В цивильном обществе, где кровожадность «естественного» человека была усмирена правом, так что «война всех против всех» приняла форму конкуренции, движущей силой, соединяющей людей в общество, является страх. Уже Гоббс вводит этот постулат: «Следует признать, что происхождение многочисленных и продолжительных человеческих сообществ связано… с их взаимным страхом» [50, с. 302]. То есть под той положительной мотивацией, какой А. Смит считал поиск выгоды на рынке, лежит страх быть побежденным в конкуренции. При этом страх должен быть всеобщим. Кроме того, должно существовать равенство в страхе. Гоббс пишет: «Когда же частные граждане, т. е. подданные, требуют свободы, они подразумевают под этим именем не свободу, а господство» [113, с. 367].

Можно сказать, что современный Запад возник, идя от волны к волне массового религиозного (еще говорят экзистенциального — связанного с Бытием) страха, который охватывал одновременно миллионы людей в Западной Европе. Подобные явления не отмечены в культуре Восточного христианства (например, в русских летописях). Не случайно тема страха с таким успехом обыгрывается в искусстве. Спрос на «фильмы ужасов» на Западе феноменален, и фильмы А. Хичкока выражают глубинное качество культуры.

Итог становлению «западного страха» подвел датский философ С. Кьеркегор в трилогии «Страх и трепет» (1843), «Понятие страха» (1844) и «Болезнь к смерти» (1849). Здесь страх предстает как основополагающее условие возникновения индивида и обретения им свободы. Кьеркегор пишет: «Страх — это возможность свободы, только такой страх абсолютно воспитывает силой веры, поскольку он пожирает все конечное и обнаруживает всю его обманчивость. Ни один Великий инквизитор не имел под рукой столь ужасных пыток, какие имеет страх, и ни один шпион не умеет столь искусно нападать на подозреваемого как раз в то мгновение, когда тот слабее всего, не умеет столь прельстительно раскладывать ловушки, в которые тот должен попасться, как это умеет страх; и ни один проницательный судья не понимает, как нужно допрашивать обвиняемого — допрашивать его, как это делает страх, который никогда не отпускает обвиняемого — ни в развлечениях, ни в шуме повседневности, ни в труде, ни днем, ни ночью».

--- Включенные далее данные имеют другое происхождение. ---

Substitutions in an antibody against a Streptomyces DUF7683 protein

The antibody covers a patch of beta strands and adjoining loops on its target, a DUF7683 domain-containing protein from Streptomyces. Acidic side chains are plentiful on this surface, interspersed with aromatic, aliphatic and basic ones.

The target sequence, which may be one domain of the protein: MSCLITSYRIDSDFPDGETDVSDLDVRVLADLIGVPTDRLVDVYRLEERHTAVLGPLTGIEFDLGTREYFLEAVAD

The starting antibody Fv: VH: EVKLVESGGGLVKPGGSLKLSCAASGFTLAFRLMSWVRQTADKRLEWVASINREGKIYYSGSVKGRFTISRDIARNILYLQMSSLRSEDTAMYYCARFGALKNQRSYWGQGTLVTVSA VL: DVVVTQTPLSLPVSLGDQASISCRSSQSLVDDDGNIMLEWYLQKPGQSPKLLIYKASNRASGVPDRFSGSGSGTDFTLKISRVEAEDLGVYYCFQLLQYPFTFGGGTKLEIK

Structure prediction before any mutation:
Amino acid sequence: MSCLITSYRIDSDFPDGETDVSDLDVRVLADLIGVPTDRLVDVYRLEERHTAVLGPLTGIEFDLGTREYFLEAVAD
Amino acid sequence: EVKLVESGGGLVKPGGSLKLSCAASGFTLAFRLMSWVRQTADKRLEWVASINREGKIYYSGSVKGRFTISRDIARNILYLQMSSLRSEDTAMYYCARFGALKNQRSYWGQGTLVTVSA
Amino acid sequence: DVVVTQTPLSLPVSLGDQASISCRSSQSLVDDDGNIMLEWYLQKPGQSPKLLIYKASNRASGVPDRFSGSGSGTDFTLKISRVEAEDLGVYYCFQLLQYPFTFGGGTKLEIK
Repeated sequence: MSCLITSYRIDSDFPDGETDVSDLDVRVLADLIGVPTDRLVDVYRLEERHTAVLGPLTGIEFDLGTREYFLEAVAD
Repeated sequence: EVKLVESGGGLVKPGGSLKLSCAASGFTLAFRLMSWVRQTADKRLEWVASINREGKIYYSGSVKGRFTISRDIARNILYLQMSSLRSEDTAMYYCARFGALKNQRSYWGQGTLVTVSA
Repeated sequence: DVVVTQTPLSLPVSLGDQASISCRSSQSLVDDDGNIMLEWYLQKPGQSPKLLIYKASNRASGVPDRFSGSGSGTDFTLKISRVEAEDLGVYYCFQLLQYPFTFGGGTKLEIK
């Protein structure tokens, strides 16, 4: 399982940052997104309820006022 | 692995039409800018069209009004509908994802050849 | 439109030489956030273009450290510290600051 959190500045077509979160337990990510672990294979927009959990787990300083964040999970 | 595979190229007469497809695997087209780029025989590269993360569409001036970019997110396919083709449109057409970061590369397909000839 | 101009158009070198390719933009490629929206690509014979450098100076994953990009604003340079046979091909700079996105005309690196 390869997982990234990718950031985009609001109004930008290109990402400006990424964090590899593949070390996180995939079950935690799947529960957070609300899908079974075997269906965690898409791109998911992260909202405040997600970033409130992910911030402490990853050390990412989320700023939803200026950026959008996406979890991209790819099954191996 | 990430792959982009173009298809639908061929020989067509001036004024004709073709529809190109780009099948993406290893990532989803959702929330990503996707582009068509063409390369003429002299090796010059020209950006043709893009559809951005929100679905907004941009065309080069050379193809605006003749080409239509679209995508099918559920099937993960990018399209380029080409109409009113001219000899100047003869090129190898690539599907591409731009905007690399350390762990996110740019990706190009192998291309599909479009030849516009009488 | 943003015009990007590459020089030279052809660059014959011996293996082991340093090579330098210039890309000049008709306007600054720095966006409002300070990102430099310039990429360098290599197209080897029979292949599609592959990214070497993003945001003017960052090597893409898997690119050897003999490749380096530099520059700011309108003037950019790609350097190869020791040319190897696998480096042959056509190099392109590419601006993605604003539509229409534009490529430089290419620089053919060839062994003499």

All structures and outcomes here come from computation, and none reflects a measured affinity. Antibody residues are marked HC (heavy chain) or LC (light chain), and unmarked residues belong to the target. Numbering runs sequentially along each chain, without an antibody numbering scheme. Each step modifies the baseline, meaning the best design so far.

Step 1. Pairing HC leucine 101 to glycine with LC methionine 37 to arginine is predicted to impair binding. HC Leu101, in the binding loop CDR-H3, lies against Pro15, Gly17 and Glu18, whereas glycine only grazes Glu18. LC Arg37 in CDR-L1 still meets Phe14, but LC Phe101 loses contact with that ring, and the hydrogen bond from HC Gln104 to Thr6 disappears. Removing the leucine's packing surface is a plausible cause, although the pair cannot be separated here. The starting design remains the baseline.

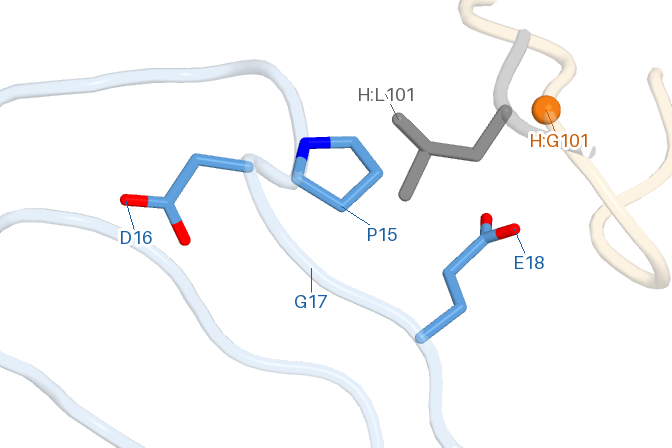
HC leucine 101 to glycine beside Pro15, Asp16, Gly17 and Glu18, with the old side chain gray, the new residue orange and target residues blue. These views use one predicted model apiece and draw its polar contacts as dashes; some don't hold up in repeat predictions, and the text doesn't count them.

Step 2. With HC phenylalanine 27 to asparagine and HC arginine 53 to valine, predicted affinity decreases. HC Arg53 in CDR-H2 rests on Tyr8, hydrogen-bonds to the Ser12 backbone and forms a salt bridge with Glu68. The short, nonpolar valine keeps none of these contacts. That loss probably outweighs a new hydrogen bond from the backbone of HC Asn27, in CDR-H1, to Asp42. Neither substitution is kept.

В культуре России вплоть до последнего времени экзистенциальный страх — страх перед самим существованием человека, страх как важная сторона самой его жизни — не играл существенной роли. Православие и выросшая на его почве культура делали акцент на любви. И это уже само по себе не оставляло места для экзистенциального страха: «В любви нет страха, но совершенная любовь изгоняет страх, потому что в страхе есть мучение. Боящийся несовершен в любви» (Первое послание Иоанна, 4, 18).